Ante esto, los cristianos no podemos caer en la trampa del revanchismo, de la intransigencia, de la beligerancia. Eso es precisamente lo que algunos pretenden; pues, si lo hacemos, perderíamos nuestra esencia, nuestra fe. Ya no seríamos seguidores de Cristo, sino unos fanáticos: talibanes.
Robinson, el asesino, confesó en mensajes a su pareja que había planeado el crimen durante más de una semana, motivado por el “odio” que sentía hacia Kirk. Lo que Charlie defendía era lo siguiente: “La familia es la célula básica de la civilización. Si la destruyes, destruyes todo lo demás”; “No hay nada más revolucionario hoy que decir la verdad sin pedir permiso”; “No me importa cómo me llamen. Si defender la vida me convierte en extremista, entonces lo soy”. Se declaraba creyente.
Hay mucha gente sencilla y buena, tremendamente confundida y aturdida. No se explican la deriva de la sociedad, de la cultura, de la política. Son ciudadanos que callan, que rechazan la violencia, que sufren y están profundamente heridos. Pero la historia reciente nos recuerda lo mal que pueden terminar las confrontaciones. No podemos pagar con la misma moneda. ¿Entonces debemos callar, aguantarnos, dejar que nos pisoteen, poner la otra mejilla? ¿Qué podemos hacer?
No es tan difícil: mirar a Cristo, ser cristianos de verdad, seguir sus enseñanzas. En esto sí podemos ser radicales: hacer lo que Jesús haría, lo que espera de nosotros, lo que hace en nosotros si le dejamos. San Pablo hablaba de ser otro Cristo, el mismo Cristo: “No soy yo el que vive, sino que es Cristo quien vive en mí”. Pienso que hemos olvidado lo auténtico y genuino del cristianismo, que no es cumplir unas normas ni quedarnos en sentimientos bonitos, sino encontrarnos con Cristo y dejarle actuar en nosotros.
La parábola del administrador infiel nos puede sorprender: “El amo alabó al administrador infiel por haber actuado sagazmente; porque los hijos de este mundo son más sagaces en lo suyo que los hijos de la luz”. Jesús no nos invita a hacer el mal ni a ser injustos; nos recuerda que vivimos en la tierra, en la que hay injusticias y personas taimadas y malintencionadas. Cuando se vive en el mundo real, se requiere prudencia, astucia y actuar con rectitud.
El mal no se vence con armas ni con violencia; su único antídoto es el bien. No olvidemos que la lucha de clases, la dialéctica marxista, es atea e inhumana.
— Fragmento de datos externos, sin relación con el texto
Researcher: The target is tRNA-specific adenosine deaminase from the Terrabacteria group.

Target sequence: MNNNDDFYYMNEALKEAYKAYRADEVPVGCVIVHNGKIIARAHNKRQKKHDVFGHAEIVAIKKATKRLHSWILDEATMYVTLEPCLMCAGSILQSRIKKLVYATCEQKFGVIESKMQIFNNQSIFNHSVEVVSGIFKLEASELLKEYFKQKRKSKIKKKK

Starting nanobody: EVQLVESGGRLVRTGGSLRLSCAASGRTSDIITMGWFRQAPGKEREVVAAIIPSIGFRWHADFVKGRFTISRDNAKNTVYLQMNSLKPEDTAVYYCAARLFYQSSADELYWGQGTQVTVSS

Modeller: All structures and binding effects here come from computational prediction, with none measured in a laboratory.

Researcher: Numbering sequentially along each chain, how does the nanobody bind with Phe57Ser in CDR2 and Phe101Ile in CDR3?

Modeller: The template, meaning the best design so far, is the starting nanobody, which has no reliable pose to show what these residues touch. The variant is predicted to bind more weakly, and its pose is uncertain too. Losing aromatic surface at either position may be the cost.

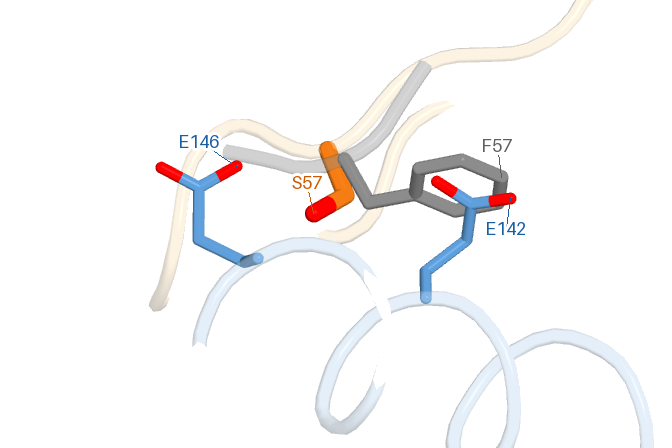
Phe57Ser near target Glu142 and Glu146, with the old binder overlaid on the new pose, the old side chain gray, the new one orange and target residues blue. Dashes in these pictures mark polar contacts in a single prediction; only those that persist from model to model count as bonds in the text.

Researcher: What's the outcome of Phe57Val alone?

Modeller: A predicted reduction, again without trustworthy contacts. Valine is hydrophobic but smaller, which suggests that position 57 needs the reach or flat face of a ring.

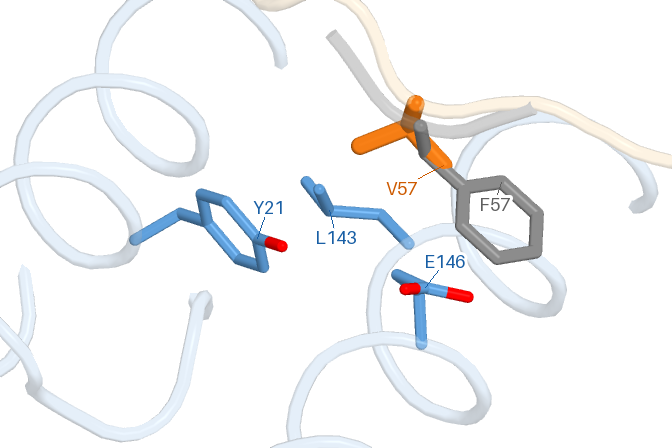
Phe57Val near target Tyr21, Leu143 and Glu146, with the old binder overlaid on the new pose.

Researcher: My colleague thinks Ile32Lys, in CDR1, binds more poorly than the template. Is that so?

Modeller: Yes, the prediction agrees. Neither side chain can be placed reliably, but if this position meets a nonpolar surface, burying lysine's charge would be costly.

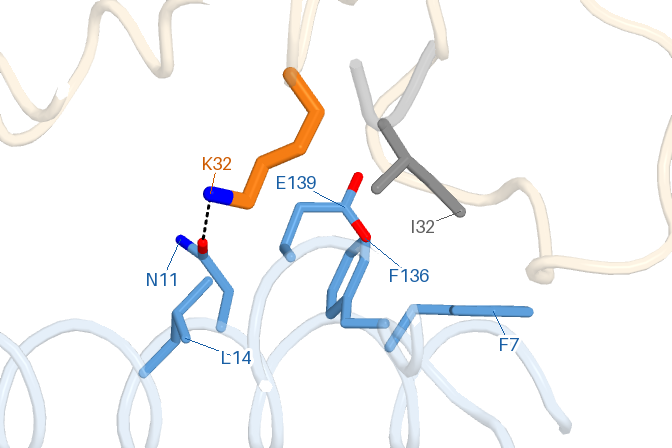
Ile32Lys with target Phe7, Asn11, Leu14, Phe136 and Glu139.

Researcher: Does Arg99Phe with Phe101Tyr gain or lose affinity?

No puede usarse como método para convencer ni para mejorar: lo empeora todo.
Decía el Papa Francisco que, con esta narración, Jesús “nos lleva a reflexionar sobre dos estilos de vida contrapuestos: el mundano y el del Evangelio. (…) La mundanidad se manifiesta con actitudes de corrupción, de engaño, de abuso (…). En cambio, el espíritu del Evangelio requiere un estilo de vida serio -¡serio pero alegre, lleno de alegría!-, serio y de duro trabajo, basado en la honestidad, en la certeza, en el respeto de los demás y su dignidad, en el sentido del deber. Y ¡esta es la astucia cristiana! (…) Fuerte y categórica es la conclusión del pasaje evangélico: ‘Ningún criado puede servir a dos señores, porque aborrecerá a uno y amará al otro; o bien se entregará a uno y despreciará al otro’ (Lc 16, 13). Con esta enseñanza, Jesús hoy nos exhorta a elegir claramente entre Él y el espíritu del mundo, entre la lógica de la corrupción, del abuso y de la avidez, y la de la rectitud, de la humildad y del compartir”.
Las discusiones caseras, familiares; el afán de imponer la razón; los agrios debates políticos y las ideologías no arreglan nada. El ejemplo de una vida coherente, la empatía y la cordialidad, el resplandor gozoso de una vida en Dios, son la única respuesta eficaz ante la falacia, el mal y la zafiedad.